● **What you are asked to do**
Pick out the lines below that include the string "model".

Source data
::::::

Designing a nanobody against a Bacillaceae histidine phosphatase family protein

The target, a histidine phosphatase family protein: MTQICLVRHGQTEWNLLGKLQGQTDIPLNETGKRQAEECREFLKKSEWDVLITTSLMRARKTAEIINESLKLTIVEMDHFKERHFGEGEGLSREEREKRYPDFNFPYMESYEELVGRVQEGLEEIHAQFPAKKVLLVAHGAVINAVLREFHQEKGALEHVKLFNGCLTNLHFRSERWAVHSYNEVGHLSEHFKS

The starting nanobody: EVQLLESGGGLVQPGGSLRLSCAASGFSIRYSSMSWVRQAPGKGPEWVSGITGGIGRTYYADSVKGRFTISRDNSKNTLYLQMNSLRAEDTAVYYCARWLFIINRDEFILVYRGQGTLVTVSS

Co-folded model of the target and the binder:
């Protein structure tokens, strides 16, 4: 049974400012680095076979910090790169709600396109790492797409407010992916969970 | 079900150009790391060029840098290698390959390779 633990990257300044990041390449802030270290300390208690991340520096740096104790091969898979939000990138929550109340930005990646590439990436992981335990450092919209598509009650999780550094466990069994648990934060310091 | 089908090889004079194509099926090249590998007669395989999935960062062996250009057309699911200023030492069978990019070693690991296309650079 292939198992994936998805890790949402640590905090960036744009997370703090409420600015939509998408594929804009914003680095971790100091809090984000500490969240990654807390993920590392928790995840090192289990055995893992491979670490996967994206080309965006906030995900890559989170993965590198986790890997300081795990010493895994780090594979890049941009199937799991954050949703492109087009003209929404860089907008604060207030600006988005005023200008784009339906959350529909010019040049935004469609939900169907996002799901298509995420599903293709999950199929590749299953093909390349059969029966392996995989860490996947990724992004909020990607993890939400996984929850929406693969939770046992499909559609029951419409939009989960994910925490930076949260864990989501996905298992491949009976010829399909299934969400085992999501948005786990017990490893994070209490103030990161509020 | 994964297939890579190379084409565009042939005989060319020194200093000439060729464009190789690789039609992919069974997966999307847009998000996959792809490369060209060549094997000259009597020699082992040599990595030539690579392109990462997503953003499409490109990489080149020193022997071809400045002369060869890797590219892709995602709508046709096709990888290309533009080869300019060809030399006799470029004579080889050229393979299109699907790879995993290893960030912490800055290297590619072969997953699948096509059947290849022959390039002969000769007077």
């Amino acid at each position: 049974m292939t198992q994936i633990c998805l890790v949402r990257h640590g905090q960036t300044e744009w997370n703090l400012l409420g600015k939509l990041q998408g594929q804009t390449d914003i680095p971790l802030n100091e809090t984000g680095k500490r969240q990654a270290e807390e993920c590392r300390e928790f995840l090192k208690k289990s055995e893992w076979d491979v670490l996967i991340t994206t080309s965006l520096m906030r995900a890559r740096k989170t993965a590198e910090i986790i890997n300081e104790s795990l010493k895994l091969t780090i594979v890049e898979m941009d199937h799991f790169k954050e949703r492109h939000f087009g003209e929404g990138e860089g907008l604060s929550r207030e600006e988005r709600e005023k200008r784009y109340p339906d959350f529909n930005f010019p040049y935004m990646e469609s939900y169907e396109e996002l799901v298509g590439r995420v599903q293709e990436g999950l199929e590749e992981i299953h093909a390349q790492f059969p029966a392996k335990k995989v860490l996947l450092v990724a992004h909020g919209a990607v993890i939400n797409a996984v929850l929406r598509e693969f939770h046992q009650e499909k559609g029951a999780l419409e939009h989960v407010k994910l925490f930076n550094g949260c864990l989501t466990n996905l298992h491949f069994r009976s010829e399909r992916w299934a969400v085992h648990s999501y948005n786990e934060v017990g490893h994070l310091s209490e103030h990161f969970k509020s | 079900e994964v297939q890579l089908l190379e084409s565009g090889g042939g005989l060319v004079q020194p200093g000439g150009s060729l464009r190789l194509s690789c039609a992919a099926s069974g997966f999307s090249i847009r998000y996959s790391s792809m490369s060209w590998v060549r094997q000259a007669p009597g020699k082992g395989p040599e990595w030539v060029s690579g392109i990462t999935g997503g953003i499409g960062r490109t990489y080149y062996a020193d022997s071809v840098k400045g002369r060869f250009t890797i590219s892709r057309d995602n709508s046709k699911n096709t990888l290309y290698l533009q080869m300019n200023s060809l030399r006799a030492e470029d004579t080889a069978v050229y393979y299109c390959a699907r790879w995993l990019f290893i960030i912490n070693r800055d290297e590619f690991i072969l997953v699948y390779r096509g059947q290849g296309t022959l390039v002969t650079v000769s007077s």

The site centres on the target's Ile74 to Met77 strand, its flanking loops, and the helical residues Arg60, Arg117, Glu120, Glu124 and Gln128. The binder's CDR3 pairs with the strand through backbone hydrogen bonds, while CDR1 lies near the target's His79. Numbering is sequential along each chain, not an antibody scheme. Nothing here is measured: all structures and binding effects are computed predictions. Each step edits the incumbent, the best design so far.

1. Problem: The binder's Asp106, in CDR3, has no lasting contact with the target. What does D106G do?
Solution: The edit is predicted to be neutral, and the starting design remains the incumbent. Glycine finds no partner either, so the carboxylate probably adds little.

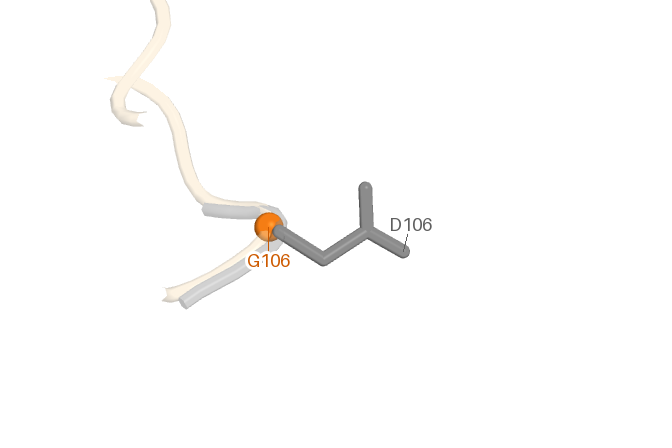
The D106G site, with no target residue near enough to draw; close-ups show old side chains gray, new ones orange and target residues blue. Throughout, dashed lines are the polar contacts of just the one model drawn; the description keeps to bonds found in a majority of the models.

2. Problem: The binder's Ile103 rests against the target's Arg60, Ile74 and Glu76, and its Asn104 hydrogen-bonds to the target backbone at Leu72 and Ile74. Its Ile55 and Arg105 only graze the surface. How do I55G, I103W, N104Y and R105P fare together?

::::::

● **Task solution**
Co-folded model of the target and the binder:
The D106G site, with no target residue near enough to draw; close-ups show old side chains gray, new ones orange and target residues blue. Throughout, dashed lines are the polar contacts of just the one model drawn; the description keeps to bonds found in a majority of the models.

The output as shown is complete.